INPUT RECORDS section start
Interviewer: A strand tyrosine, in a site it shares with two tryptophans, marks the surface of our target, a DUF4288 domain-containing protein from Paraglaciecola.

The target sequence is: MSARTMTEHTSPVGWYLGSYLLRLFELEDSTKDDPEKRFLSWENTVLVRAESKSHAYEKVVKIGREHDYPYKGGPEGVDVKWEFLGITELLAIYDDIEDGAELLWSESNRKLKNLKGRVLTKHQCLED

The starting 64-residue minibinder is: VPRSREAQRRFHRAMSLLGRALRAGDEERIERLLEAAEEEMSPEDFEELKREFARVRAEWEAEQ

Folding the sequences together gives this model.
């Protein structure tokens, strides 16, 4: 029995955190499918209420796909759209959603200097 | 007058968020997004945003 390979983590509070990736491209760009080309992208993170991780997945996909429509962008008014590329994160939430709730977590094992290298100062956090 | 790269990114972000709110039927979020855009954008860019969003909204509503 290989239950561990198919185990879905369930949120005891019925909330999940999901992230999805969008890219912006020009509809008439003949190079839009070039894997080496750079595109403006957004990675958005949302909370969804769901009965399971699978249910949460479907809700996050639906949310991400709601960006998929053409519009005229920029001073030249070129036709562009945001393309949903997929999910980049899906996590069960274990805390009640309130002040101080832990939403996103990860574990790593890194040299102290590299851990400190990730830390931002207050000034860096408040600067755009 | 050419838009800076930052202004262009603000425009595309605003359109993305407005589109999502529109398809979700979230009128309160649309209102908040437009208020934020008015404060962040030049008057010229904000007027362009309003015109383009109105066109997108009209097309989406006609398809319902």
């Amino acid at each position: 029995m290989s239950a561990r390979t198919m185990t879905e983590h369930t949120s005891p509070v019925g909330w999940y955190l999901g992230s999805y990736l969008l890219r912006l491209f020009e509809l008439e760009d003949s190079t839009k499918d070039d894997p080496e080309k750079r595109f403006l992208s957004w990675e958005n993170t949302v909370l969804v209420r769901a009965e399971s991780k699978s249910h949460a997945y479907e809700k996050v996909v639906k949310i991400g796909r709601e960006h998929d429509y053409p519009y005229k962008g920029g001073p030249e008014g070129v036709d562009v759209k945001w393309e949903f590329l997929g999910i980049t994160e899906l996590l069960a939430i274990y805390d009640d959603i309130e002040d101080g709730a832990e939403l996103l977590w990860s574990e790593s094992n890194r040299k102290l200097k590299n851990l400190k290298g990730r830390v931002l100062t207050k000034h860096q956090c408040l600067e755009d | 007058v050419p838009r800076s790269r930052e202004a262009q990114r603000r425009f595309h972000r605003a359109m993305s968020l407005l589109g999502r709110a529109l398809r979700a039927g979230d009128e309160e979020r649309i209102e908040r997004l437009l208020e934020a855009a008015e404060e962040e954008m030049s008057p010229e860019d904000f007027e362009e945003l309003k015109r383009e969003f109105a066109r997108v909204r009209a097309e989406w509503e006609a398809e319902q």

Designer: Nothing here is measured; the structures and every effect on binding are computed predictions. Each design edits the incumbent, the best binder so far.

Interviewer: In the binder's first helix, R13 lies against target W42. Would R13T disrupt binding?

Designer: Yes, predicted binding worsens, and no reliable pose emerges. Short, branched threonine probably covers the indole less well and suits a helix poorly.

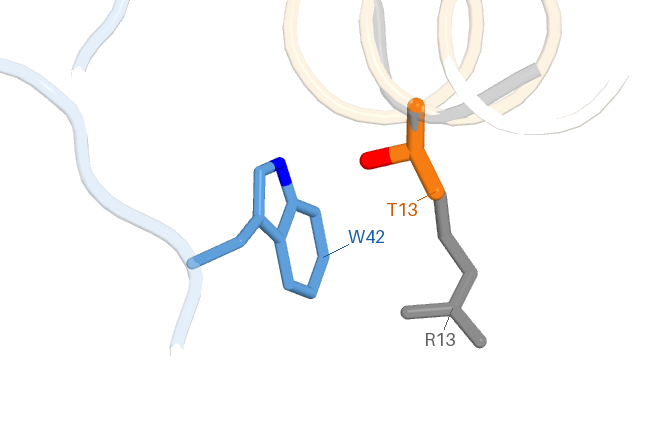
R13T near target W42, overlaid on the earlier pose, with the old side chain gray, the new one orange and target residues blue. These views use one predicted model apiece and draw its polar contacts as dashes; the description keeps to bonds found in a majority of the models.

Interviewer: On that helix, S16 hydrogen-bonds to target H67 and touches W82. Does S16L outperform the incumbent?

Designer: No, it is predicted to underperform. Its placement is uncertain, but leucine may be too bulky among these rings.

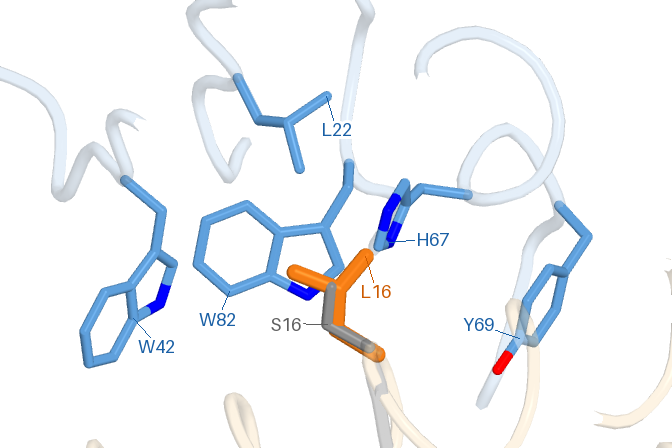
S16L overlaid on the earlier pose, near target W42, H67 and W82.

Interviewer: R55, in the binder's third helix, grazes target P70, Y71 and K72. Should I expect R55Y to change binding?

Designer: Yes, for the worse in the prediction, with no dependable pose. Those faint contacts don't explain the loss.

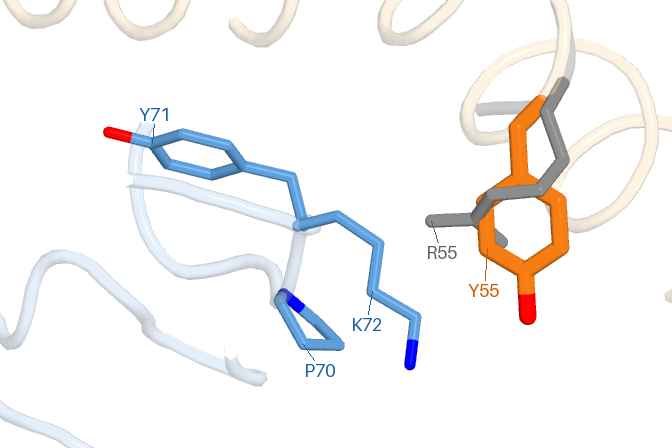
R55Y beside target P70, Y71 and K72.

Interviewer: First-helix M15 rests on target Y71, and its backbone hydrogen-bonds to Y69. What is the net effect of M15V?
INPUT RECORDS section end
#### [WHAT THE TASK ASKS]
All records must be output exactly as they are, except for the pictures, which are left out.

#### [EXERCISE RESPONSE]
Interviewer: A strand tyrosine, in a site it shares with two tryptophans, marks the surface of our target, a DUF4288 domain-containing protein from Paraglaciecola.

The target sequence is: MSARTMTEHTSPVGWYLGSYLLRLFELEDSTKDDPEKRFLSWENTVLVRAESKSHAYEKVVKIGREHDYPYKGGPEGVDVKWEFLGITELLAIYDDIEDGAELLWSESNRKLKNLKGRVLTKHQCLED

The starting 64-residue minibinder is: VPRSREAQRRFHRAMSLLGRALRAGDEERIERLLEAAEEEMSPEDFEELKREFARVRAEWEAEQ

Folding the sequences together gives this model.
């Protein structure tokens, strides 16, 4: 029995955190499918209420796909759209959603200097 | 007058968020997004945003 390979983590509070990736491209760009080309992208993170991780997945996909429509962008008014590329994160939430709730977590094992290298100062956090 | 790269990114972000709110039927979020855009954008860019969003909204509503 290989239950561990198919185990879905369930949120005891019925909330999940999901992230999805969008890219912006020009509809008439003949190079839009070039894997080496750079595109403006957004990675958005949302909370969804769901009965399971699978249910949460479907809700996050639906949310991400709601960006998929053409519009005229920029001073030249070129036709562009945001393309949903997929999910980049899906996590069960274990805390009640309130002040101080832990939403996103990860574990790593890194040299102290590299851990400190990730830390931002207050000034860096408040600067755009 | 050419838009800076930052202004262009603000425009595309605003359109993305407005589109999502529109398809979700979230009128309160649309209102908040437009208020934020008015404060962040030049008057010229904000007027362009309003015109383009109105066109997108009209097309989406006609398809319902």
């Amino acid at each position: 029995m290989s239950a561990r390979t198919m185990t879905e983590h369930t949120s005891p509070v019925g909330w999940y955190l999901g992230s999805y990736l969008l890219r912006l491209f020009e509809l008439e760009d003949s190079t839009k499918d070039d894997p080496e080309k750079r595109f403006l992208s957004w990675e958005n993170t949302v909370l969804v209420r769901a009965e399971s991780k699978s249910h949460a997945y479907e809700k996050v996909v639906k949310i991400g796909r709601e960006h998929d429509y053409p519009y005229k962008g920029g001073p030249e008014g070129v036709d562009v759209k945001w393309e949903f590329l997929g999910i980049t994160e899906l996590l069960a939430i274990y805390d009640d959603i309130e002040d101080g709730a832990e939403l996103l977590w990860s574990e790593s094992n890194r040299k102290l200097k590299n851990l400190k290298g990730r830390v931002l100062t207050k000034h860096q956090c408040l600067e755009d | 007058v050419p838009r800076s790269r930052e202004a262009q990114r603000r425009f595309h972000r605003a359109m993305s968020l407005l589109g999502r709110a529109l398809r979700a039927g979230d009128e309160e979020r649309i209102e908040r997004l437009l208020e934020a855009a008015e404060e962040e954008m030049s008057p010229e860019d904000f007027e362009e945003l309003k015109r383009e969003f109105a066109r997108v909204r009209a097309e989406w509503e006609a398809e319902q």

Designer: Nothing here is measured; the structures and every effect on binding are computed predictions. Each design edits the incumbent, the best binder so far.

Interviewer: In the binder's first helix, R13 lies against target W42. Would R13T disrupt binding?

Designer: Yes, predicted binding worsens, and no reliable pose emerges. Short, branched threonine probably covers the indole less well and suits a helix poorly.

R13T near target W42, overlaid on the earlier pose, with the old side chain gray, the new one orange and target residues blue. These views use one predicted model apiece and draw its polar contacts as dashes; the description keeps to bonds found in a majority of the models.

Interviewer: On that helix, S16 hydrogen-bonds to target H67 and touches W82. Does S16L outperform the incumbent?

Designer: No, it is predicted to underperform. Its placement is uncertain, but leucine may be too bulky among these rings.

S16L overlaid on the earlier pose, near target W42, H67 and W82.

Interviewer: R55, in the binder's third helix, grazes target P70, Y71 and K72. Should I expect R55Y to change binding?

Designer: Yes, for the worse in the prediction, with no dependable pose. Those faint contacts don't explain the loss.

R55Y beside target P70, Y71 and K72.

Interviewer: First-helix M15 rests on target Y71, and its backbone hydrogen-bonds to Y69. What is the net effect of M15V?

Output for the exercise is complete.